• _Aim of the task_: Return the line containing "Numbering runs sequentially" and every line beneath it through the end of the entries below, unchanged. Pictures stay out.

[Extracted records]
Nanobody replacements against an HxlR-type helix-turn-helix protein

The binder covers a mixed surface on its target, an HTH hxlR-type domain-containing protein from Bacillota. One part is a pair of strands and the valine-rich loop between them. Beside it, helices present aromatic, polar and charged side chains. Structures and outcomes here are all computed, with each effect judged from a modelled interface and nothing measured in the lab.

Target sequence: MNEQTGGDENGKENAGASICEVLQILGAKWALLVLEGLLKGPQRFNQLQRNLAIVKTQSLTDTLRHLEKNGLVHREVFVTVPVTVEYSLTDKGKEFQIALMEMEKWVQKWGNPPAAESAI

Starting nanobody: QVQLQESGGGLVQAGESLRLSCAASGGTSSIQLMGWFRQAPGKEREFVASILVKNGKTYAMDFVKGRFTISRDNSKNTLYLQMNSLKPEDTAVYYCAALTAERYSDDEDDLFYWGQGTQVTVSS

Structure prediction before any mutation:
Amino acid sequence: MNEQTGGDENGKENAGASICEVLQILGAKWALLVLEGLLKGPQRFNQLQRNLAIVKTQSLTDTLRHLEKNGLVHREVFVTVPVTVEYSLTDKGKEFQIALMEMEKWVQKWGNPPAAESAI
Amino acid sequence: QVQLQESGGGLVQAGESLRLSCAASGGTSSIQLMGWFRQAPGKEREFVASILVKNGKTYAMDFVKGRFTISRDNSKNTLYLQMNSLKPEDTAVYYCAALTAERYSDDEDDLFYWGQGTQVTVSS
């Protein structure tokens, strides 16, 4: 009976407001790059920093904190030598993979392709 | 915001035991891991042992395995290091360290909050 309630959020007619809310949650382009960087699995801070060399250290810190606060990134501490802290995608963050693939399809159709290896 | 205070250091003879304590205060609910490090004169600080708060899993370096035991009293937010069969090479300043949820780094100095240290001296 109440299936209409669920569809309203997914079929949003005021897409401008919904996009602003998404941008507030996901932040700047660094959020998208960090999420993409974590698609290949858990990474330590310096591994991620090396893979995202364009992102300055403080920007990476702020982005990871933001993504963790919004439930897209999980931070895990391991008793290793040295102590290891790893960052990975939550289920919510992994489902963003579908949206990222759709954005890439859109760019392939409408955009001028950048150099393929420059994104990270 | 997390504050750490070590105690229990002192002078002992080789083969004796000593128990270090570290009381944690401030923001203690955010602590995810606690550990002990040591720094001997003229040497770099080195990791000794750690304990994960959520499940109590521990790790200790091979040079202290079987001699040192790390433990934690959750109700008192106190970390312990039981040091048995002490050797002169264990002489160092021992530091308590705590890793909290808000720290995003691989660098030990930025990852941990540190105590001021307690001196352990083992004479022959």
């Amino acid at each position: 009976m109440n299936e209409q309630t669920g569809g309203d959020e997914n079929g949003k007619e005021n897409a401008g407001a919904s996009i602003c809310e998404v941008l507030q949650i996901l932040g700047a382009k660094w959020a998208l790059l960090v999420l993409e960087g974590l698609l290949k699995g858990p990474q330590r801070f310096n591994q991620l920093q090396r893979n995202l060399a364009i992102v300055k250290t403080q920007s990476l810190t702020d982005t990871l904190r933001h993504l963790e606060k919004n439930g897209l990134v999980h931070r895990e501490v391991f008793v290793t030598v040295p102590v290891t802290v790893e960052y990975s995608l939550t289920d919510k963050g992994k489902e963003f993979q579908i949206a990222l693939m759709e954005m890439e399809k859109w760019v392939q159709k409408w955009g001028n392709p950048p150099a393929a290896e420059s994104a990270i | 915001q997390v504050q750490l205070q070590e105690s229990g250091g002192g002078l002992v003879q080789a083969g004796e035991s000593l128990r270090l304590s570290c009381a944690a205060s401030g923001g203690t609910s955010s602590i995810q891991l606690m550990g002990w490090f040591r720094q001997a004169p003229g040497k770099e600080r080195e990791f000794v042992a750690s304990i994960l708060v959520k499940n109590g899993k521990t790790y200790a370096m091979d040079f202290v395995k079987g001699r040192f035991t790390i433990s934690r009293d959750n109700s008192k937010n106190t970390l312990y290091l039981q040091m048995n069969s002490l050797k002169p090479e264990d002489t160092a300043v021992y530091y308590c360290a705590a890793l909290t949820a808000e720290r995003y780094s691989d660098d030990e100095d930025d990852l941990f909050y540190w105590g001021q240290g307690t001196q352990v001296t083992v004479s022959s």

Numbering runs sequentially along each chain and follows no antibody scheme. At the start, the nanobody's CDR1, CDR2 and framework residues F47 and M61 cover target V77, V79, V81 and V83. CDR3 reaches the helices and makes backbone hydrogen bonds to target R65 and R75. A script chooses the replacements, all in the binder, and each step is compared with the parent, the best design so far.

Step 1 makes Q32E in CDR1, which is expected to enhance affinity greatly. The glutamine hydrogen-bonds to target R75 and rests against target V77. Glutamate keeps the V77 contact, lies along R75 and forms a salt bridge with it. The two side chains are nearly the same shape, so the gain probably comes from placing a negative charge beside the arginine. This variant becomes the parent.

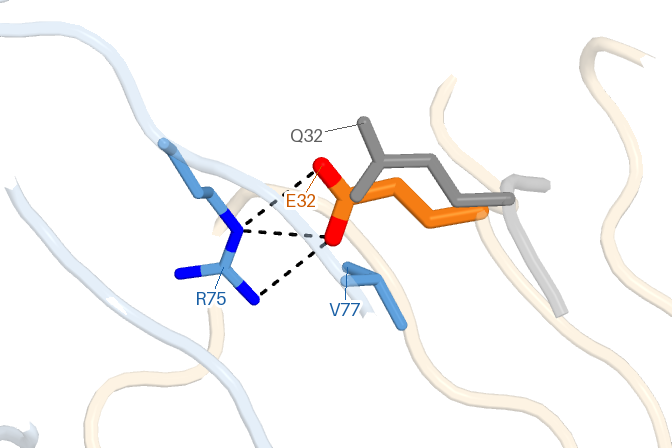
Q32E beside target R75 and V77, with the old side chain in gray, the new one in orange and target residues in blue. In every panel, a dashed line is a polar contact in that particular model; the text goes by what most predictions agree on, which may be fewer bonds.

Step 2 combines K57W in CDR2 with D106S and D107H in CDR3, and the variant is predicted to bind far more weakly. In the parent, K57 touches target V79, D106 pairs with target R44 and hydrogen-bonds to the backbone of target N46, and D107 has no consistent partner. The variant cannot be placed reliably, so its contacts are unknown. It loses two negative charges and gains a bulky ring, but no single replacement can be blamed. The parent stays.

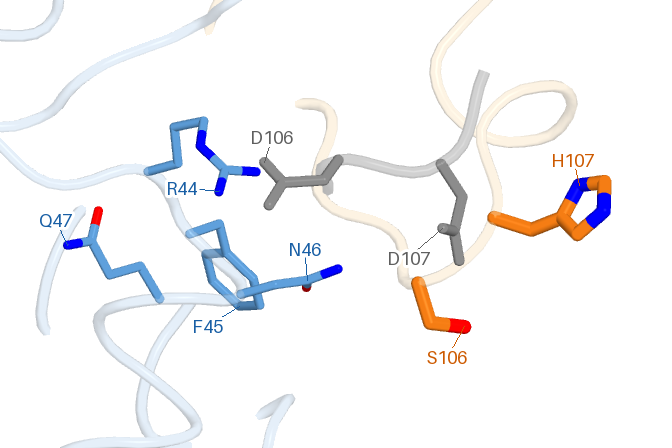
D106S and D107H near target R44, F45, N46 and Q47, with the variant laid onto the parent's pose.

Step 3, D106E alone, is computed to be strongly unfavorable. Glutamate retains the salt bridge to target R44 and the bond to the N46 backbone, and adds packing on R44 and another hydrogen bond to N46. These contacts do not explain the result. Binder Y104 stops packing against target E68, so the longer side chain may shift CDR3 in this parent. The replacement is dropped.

• _Solution_:
Numbering runs sequentially along each chain and follows no antibody scheme. At the start, the nanobody's CDR1, CDR2 and framework residues F47 and M61 cover target V77, V79, V81 and V83. CDR3 reaches the helices and makes backbone hydrogen bonds to target R65 and R75. A script chooses the replacements, all in the binder, and each step is compared with the parent, the best design so far.

Step 1 makes Q32E in CDR1, which is expected to enhance affinity greatly. The glutamine hydrogen-bonds to target R75 and rests against target V77. Glutamate keeps the V77 contact, lies along R75 and forms a salt bridge with it. The two side chains are nearly the same shape, so the gain probably comes from placing a negative charge beside the arginine. This variant becomes the parent.

Q32E beside target R75 and V77, with the old side chain in gray, the new one in orange and target residues in blue. In every panel, a dashed line is a polar contact in that particular model; the text goes by what most predictions agree on, which may be fewer bonds.

Step 2 combines K57W in CDR2 with D106S and D107H in CDR3, and the variant is predicted to bind far more weakly. In the parent, K57 touches target V79, D106 pairs with target R44 and hydrogen-bonds to the backbone of target N46, and D107 has no consistent partner. The variant cannot be placed reliably, so its contacts are unknown. It loses two negative charges and gains a bulky ring, but no single replacement can be blamed. The parent stays.

D106S and D107H near target R44, F45, N46 and Q47, with the variant laid onto the parent's pose.

Step 3, D106E alone, is computed to be strongly unfavorable. Glutamate retains the salt bridge to target R44 and the bond to the N46 backbone, and adds packing on R44 and another hydrogen bond to N46. These contacts do not explain the result. Binder Y104 stops packing against target E68, so the longer side chain may shift CDR3 in this parent. The replacement is dropped.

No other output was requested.